● Recorded data:
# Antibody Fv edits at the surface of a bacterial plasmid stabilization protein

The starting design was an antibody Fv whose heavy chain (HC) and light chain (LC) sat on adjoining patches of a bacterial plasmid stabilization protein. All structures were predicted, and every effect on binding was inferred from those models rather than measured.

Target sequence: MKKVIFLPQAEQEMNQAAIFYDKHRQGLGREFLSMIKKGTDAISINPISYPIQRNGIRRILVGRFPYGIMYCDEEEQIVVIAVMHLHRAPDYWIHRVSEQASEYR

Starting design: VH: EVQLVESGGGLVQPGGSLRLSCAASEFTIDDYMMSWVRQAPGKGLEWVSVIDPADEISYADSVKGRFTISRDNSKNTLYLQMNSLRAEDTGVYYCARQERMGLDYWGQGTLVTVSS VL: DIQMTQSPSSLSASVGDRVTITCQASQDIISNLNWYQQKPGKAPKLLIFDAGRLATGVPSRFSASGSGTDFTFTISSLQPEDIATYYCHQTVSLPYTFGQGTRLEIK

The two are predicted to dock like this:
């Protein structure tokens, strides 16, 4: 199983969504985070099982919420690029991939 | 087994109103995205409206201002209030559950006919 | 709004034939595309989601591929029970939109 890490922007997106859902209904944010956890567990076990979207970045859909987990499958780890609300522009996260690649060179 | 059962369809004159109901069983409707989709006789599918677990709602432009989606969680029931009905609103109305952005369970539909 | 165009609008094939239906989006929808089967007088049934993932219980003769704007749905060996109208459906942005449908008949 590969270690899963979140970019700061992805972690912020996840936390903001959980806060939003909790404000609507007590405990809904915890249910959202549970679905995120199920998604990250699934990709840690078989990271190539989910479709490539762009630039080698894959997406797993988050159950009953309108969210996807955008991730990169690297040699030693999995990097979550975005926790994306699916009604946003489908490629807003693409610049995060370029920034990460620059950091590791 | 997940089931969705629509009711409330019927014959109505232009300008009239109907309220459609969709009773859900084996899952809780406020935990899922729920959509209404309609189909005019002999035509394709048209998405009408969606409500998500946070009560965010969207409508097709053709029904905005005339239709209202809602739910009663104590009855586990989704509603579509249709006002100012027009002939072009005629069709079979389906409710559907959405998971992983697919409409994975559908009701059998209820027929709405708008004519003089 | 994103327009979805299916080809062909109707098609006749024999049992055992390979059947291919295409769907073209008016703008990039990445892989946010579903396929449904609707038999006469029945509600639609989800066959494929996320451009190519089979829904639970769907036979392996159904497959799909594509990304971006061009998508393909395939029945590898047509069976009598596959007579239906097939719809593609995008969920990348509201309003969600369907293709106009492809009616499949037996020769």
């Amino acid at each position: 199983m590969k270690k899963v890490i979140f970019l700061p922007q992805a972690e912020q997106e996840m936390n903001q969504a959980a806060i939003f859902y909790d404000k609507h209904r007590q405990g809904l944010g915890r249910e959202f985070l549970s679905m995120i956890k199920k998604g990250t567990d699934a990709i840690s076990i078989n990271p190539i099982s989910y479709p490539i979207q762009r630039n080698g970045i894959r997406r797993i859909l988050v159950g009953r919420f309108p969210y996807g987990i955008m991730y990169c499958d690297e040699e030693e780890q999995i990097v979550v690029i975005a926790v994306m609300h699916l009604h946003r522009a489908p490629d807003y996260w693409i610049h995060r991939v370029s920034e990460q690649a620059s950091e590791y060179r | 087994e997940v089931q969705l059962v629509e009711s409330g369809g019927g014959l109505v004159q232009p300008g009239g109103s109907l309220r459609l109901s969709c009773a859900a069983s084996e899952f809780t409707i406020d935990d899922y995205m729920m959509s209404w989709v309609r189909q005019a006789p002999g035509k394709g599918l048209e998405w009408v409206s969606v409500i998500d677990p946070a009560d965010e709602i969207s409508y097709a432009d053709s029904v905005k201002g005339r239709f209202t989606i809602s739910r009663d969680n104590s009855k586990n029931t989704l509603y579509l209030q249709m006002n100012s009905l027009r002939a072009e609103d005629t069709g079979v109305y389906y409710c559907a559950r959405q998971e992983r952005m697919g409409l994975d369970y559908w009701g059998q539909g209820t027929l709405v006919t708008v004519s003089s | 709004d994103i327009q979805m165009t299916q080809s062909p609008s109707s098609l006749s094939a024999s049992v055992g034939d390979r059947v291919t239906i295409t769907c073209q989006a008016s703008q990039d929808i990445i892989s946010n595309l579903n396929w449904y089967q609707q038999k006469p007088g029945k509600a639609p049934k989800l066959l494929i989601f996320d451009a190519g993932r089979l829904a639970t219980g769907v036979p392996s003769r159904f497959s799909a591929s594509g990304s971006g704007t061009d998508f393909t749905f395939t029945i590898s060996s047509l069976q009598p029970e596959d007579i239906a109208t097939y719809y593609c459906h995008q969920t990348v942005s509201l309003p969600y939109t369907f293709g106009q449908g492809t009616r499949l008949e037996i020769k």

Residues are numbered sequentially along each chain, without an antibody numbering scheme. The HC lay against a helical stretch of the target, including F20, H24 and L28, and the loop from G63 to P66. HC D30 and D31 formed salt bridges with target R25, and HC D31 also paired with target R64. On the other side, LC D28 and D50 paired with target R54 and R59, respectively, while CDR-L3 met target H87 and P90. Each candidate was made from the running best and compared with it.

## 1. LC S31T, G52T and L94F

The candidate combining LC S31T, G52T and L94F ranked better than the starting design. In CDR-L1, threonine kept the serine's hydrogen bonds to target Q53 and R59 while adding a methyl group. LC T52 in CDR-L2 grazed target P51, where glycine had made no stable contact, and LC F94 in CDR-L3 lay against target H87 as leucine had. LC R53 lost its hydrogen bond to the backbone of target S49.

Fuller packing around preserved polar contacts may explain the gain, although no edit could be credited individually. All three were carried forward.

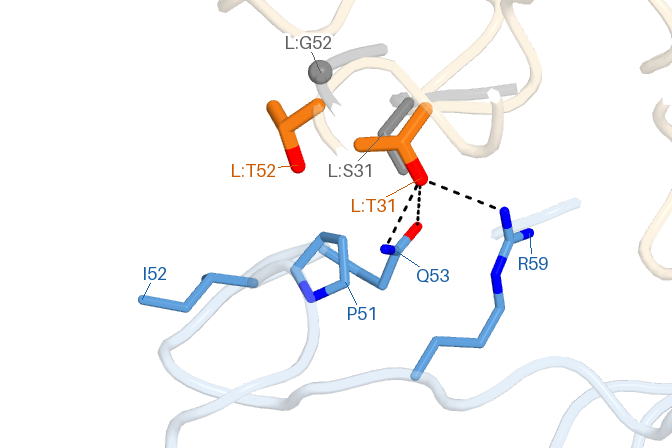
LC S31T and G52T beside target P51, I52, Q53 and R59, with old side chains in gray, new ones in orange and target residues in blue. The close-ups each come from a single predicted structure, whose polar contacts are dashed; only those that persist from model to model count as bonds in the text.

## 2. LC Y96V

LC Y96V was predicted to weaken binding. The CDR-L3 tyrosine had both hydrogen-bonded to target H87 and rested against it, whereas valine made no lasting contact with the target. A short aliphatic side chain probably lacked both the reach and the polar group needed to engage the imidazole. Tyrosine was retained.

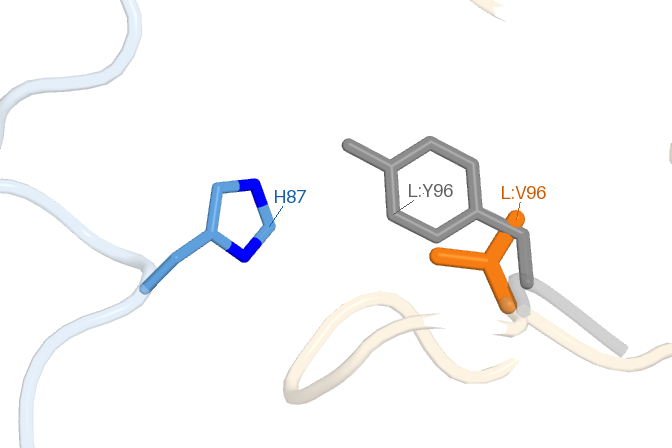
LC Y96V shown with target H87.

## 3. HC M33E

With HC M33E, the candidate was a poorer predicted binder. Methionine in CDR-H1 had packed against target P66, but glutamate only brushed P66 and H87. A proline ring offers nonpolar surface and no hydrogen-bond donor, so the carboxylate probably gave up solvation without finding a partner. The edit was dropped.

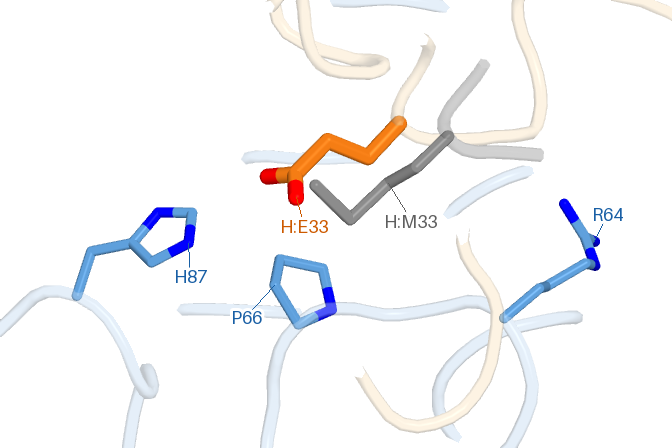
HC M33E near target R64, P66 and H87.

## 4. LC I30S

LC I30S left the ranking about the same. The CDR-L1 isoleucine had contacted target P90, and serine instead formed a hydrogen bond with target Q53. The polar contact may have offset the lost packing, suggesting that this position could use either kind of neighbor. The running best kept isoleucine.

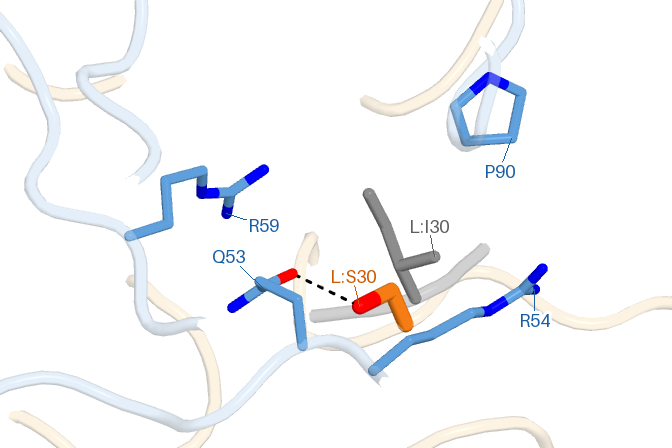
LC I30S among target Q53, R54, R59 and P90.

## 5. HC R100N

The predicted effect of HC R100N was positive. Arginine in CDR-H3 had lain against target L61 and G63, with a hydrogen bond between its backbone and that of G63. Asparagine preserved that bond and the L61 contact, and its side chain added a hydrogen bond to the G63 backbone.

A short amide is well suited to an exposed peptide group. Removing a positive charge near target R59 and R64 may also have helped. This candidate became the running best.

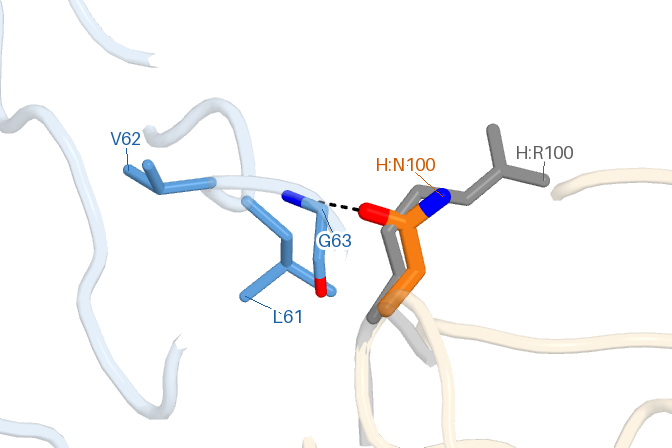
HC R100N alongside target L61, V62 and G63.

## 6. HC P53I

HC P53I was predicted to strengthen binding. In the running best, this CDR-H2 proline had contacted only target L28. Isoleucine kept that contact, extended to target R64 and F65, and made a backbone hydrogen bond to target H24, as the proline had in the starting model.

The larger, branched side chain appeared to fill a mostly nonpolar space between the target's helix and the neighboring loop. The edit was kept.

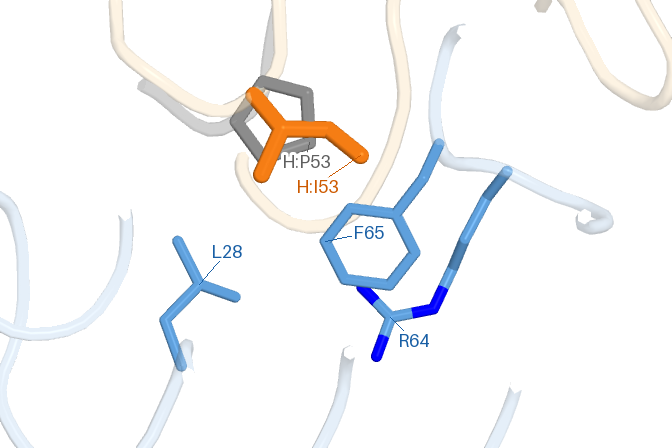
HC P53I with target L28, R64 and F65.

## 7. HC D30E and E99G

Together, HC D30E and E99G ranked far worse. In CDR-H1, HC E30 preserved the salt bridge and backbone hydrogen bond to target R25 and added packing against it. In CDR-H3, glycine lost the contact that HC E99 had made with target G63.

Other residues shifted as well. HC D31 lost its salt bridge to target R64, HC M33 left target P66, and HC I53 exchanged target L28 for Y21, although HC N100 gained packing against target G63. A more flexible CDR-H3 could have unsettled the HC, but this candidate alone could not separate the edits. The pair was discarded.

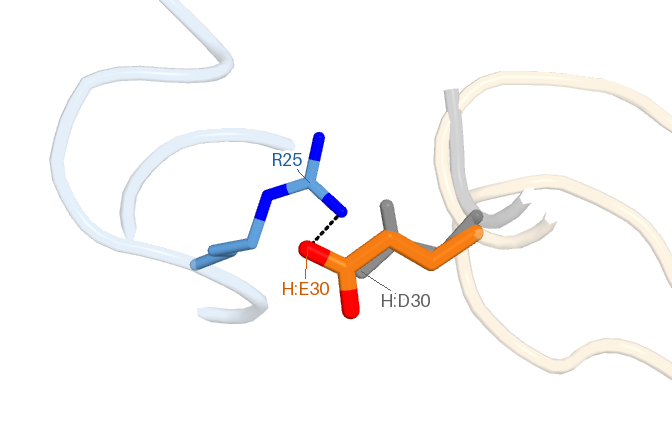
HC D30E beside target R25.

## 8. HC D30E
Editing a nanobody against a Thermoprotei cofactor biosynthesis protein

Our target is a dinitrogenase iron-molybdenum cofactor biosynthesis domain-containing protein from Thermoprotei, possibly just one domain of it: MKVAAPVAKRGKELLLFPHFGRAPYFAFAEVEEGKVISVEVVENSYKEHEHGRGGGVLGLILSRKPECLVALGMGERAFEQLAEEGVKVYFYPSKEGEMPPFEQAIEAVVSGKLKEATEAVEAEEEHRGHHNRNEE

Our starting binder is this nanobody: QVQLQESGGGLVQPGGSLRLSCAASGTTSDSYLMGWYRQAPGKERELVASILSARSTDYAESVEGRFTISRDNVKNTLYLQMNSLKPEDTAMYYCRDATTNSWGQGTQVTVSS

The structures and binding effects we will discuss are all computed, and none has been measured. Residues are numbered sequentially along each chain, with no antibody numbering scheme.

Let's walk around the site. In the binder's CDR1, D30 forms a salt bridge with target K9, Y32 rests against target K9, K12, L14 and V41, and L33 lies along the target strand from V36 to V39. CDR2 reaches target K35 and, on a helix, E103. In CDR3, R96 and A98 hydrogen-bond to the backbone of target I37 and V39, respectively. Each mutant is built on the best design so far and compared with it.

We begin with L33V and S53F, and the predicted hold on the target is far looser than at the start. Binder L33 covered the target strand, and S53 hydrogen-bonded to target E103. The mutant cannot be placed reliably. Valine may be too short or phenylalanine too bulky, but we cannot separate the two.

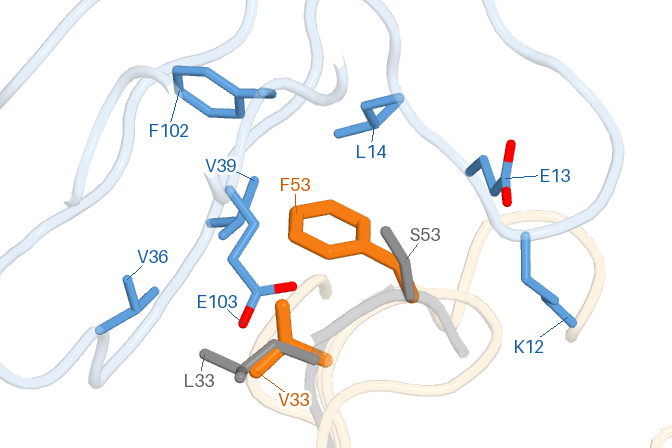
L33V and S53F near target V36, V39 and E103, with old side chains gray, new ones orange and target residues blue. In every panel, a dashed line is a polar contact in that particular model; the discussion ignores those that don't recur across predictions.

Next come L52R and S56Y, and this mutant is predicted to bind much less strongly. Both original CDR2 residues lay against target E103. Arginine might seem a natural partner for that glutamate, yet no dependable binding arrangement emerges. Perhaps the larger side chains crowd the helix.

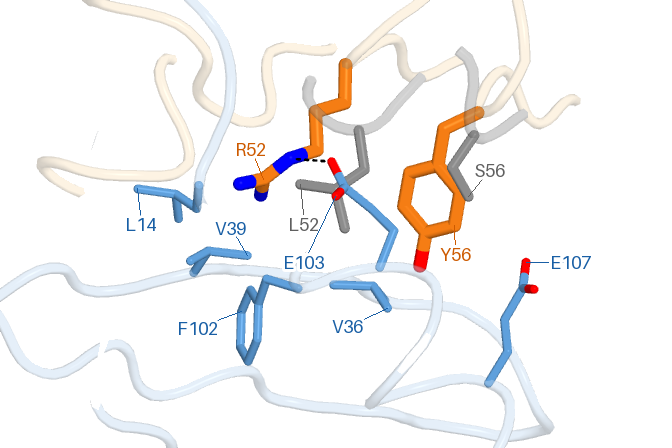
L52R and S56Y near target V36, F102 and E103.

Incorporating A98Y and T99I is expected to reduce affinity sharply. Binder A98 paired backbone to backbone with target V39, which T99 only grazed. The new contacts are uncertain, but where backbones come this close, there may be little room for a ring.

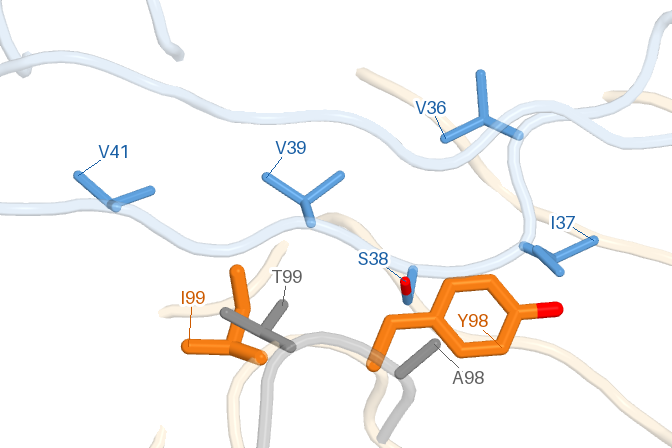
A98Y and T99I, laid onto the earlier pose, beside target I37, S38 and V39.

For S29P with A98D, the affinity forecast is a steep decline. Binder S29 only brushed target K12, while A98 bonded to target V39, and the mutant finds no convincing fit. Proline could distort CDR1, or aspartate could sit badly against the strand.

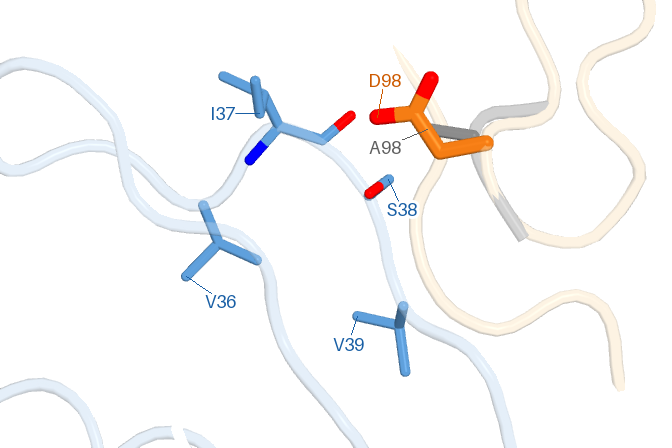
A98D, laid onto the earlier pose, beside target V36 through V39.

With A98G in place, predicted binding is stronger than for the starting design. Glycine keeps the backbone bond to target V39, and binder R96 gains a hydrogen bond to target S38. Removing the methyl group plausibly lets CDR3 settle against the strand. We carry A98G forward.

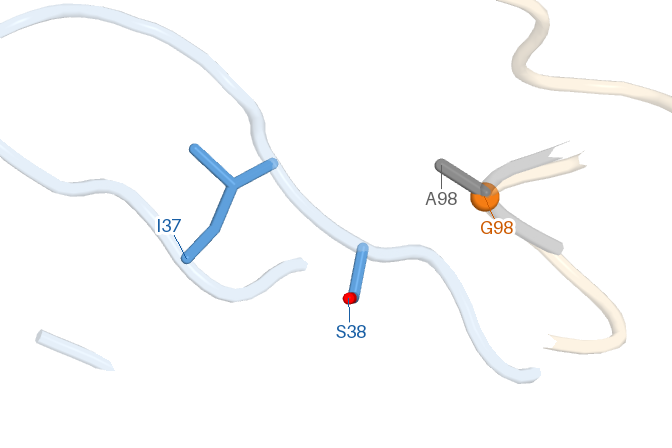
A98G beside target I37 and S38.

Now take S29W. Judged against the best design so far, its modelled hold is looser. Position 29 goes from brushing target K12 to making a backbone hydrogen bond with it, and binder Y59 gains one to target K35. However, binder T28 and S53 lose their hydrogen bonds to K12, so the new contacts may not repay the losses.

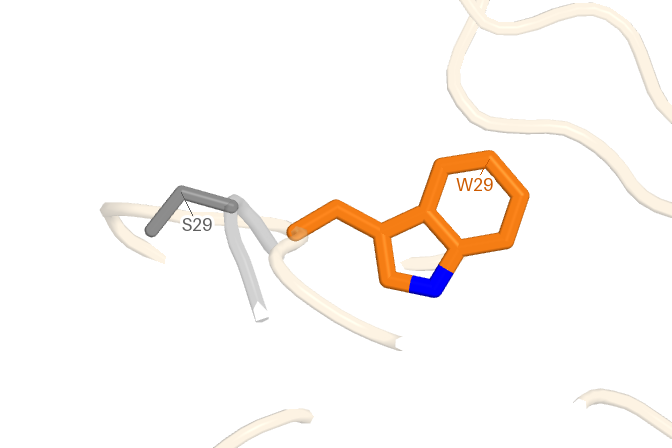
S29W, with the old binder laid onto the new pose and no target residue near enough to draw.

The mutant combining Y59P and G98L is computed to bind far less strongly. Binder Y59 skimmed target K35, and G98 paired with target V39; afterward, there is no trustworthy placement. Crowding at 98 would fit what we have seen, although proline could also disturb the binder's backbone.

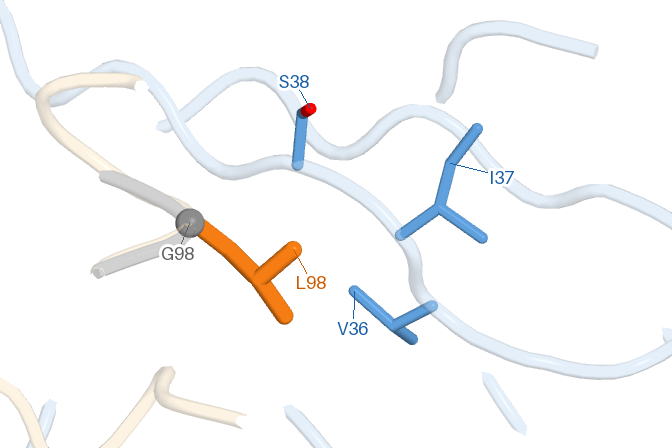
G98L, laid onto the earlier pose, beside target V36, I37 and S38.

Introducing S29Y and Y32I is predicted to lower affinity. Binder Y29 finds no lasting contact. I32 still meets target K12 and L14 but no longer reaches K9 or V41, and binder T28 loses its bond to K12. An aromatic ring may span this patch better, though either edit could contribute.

● Your assignment:
Output only the stretch above from the line with "HC M33E near target R64, P66 and H87." through the line with "## 5. HC R100N", reproduced exactly. Exclude pictures.

● Task result:
HC M33E near target R64, P66 and H87.

## 4. LC I30S

LC I30S left the ranking about the same. The CDR-L1 isoleucine had contacted target P90, and serine instead formed a hydrogen bond with target Q53. The polar contact may have offset the lost packing, suggesting that this position could use either kind of neighbor. The running best kept isoleucine.

LC I30S among target Q53, R54, R59 and P90.

## 5. HC R100N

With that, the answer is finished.